Community Support Team _ Dale
If this post helps, then please consider Accept it as the solution to help the other members find it more quickly.

I think your answer is unrelated to the problem of authorization, since it only talks about authentication.
tripleacoder
Helper I
Helper I

Hi,

I'm trying to do the same thing:

https://community.powerbi.com/t5/Developer/Power-Bi-REST-API-401-Authorization-error-when-using-app-...

 

You can't generate an app key when you have selected Native app type. You have to select Web/API.

 

This sample shows you how to use the app secret:

https://github.com/azure-samples/active-directory-dotnet-daemon

 

 

I get 401 errors when I try to call the REST API though.

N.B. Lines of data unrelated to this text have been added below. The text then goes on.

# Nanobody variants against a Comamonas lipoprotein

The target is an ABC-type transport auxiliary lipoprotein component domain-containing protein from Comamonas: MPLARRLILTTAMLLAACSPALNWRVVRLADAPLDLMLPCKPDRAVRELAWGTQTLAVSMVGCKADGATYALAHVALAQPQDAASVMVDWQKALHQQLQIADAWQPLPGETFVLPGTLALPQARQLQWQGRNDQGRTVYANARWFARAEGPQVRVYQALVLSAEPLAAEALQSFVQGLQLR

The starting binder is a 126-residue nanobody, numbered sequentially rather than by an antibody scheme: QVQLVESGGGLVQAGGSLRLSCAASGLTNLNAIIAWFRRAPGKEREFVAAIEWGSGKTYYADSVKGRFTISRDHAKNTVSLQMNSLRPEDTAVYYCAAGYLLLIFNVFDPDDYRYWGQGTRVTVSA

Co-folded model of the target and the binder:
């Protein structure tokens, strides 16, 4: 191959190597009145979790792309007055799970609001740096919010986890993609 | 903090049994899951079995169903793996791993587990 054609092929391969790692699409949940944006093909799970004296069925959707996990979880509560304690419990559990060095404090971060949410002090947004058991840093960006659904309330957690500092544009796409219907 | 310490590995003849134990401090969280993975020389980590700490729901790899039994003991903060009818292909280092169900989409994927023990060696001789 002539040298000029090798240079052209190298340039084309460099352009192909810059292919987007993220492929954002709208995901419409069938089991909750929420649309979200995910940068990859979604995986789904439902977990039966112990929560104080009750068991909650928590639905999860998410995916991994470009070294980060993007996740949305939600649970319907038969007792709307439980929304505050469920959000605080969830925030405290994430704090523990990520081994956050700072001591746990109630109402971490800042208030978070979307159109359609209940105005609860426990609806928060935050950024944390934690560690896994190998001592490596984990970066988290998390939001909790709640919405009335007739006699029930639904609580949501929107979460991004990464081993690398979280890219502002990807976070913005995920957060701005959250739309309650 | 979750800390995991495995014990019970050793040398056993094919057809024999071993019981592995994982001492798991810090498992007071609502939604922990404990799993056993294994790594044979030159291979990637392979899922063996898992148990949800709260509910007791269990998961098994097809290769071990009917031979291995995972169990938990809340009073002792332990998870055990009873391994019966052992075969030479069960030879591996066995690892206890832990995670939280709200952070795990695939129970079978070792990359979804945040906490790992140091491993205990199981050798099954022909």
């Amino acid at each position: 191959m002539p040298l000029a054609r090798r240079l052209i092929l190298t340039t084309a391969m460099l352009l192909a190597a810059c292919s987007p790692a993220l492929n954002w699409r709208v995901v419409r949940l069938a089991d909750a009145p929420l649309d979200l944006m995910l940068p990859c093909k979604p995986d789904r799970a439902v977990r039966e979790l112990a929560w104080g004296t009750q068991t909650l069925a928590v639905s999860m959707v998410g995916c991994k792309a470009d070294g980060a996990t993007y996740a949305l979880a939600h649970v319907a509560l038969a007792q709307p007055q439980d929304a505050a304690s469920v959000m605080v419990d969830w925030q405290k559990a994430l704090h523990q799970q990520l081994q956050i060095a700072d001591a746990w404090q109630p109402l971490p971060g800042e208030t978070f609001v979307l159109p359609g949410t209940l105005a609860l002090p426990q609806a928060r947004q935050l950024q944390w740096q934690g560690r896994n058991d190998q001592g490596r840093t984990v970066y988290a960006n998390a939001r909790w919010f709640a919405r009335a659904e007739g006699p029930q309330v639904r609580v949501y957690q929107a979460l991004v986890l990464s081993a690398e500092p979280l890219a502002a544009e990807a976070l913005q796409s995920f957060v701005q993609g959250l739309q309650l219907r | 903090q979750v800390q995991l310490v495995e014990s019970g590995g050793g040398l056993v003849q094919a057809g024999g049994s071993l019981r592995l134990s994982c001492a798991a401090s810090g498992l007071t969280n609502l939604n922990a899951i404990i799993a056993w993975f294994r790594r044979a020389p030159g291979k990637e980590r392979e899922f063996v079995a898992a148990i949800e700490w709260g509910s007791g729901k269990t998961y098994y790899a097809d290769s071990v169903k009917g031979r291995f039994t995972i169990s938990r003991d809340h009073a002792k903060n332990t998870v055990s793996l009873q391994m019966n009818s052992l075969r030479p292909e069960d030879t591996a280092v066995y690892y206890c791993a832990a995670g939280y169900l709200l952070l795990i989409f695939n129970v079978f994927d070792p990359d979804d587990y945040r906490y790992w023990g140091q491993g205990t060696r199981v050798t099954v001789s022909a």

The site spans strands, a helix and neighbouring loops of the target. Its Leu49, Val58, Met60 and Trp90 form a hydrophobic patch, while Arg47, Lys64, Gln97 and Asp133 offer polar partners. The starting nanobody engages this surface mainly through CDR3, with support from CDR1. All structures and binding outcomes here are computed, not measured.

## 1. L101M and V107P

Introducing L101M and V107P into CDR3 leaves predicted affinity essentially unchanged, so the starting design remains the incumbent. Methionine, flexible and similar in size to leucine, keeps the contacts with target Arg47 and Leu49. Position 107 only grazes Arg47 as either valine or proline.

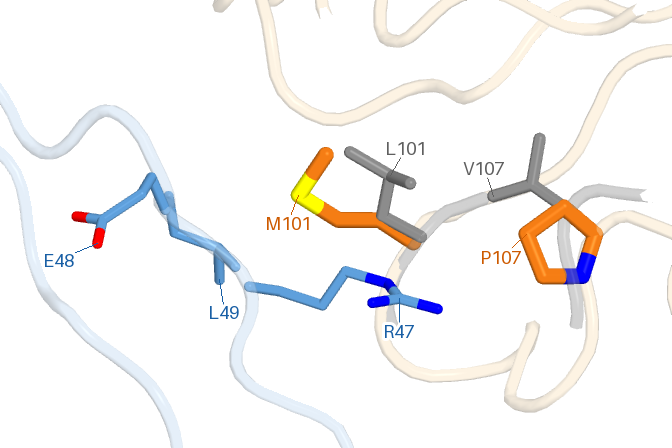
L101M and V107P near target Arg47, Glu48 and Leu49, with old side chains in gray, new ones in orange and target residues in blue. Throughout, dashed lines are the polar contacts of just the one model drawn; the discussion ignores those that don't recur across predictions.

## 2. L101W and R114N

This is even though my app has been granted permissions by a Global Admin.

 

Hello,

Thanks for the answer, By using a Web App I haven't any problem to perform a login with no GUI for authentication. However I got a 401 error when I try to call the REST API like you.

 

For Power BI Service I've granted any king of delegate authorizations that requires no administrator privileges. However I've a problem to grant the authorization "Access the directory as the signed-in user" even if doesn't require administrator privileges. Maybe is this the problem?

 

Capture.PNG

 

I am not sure the Delegated permissions are used at all when authenticating using an app key/service principal...

 

https://docs.microsoft.com/en-us/azure/active-directory/develop/v1-permissions-and-consent#types-of-...

 

Types of permissions

Azure AD defines two kinds of permissions:

  • Delegated permissions - Are used by apps that have a signed-in user present. For these apps, either the user or an administrator consents to the permissions that the app requests and the app is delegated permission to act as the signed-in user when making calls to an API. Depending on the API, the user may not be able to consent to the API directly and would instead require an administrator to provide "admin consent".
  • Application permissions - Are used by apps that run without a signed-in user present; for example, apps that run as background services or daemons. Application permissions can only be consented by an administrator because they are typically powerful and allow access to data across user-boundaries, or data that would otherwise be restricted to administrators.